§ Data for processing

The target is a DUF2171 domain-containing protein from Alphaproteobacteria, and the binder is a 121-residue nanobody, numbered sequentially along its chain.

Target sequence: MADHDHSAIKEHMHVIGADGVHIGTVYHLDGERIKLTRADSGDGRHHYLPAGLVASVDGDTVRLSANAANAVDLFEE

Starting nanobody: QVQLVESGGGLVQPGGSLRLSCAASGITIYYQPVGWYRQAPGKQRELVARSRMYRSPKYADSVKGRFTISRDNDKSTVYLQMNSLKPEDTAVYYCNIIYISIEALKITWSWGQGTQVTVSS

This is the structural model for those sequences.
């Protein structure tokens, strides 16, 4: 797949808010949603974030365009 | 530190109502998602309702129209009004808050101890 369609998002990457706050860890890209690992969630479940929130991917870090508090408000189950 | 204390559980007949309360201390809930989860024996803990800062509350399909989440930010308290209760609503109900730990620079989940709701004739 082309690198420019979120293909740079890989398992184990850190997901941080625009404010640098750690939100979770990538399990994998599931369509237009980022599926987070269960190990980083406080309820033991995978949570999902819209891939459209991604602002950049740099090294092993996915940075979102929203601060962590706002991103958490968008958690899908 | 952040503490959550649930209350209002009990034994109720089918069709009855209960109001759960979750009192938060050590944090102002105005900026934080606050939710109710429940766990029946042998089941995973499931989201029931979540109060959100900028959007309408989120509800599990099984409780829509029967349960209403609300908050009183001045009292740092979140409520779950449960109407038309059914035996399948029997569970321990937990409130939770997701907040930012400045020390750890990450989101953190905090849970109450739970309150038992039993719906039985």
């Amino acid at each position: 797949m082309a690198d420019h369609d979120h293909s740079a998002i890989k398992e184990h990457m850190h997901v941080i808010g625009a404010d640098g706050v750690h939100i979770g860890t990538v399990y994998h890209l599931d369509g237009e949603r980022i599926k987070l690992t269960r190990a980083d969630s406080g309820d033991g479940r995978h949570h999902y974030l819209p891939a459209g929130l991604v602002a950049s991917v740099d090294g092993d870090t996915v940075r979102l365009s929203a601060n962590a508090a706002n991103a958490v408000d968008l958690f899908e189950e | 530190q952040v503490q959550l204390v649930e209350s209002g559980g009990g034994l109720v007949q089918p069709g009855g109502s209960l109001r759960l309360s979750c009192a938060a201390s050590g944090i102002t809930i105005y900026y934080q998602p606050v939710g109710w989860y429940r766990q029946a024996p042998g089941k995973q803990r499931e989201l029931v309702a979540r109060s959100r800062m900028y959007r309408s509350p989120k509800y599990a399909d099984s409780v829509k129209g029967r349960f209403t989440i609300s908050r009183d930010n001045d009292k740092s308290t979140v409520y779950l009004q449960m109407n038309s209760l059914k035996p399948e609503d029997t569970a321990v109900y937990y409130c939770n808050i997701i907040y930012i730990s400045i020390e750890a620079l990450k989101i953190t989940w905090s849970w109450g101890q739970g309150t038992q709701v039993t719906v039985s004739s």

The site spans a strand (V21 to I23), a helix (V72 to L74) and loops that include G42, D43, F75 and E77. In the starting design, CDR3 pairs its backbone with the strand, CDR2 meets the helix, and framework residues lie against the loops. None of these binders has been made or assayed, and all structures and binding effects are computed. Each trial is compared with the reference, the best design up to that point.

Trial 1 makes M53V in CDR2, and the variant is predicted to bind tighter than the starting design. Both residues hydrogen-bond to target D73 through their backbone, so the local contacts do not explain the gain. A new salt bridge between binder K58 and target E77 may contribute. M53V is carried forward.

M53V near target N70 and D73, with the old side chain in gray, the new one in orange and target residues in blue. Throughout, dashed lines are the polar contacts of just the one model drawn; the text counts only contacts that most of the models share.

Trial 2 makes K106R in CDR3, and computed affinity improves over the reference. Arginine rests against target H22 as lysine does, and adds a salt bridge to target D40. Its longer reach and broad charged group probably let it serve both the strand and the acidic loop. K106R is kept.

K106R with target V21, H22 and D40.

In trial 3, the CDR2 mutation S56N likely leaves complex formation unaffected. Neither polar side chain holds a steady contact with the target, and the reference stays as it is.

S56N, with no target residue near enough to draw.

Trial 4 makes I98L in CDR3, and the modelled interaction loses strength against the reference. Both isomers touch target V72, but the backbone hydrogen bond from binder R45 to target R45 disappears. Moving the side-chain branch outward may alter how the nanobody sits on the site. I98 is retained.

§ To do
Copy all lines from the data that hold the word "side".

§ Finished exercise
M53V near target N70 and D73, with the old side chain in gray, the new one in orange and target residues in blue. Throughout, dashed lines are the polar contacts of just the one model drawn; the text counts only contacts that most of the models share.
In trial 3, the CDR2 mutation S56N likely leaves complex formation unaffected. Neither polar side chain holds a steady contact with the target, and the reference stays as it is.
Trial 4 makes I98L in CDR3, and the modelled interaction loses strength against the reference. Both isomers touch target V72, but the backbone hydrogen bond from binder R45 to target R45 disappears. Moving the side-chain branch outward may alter how the nanobody sits on the site. I98 is retained.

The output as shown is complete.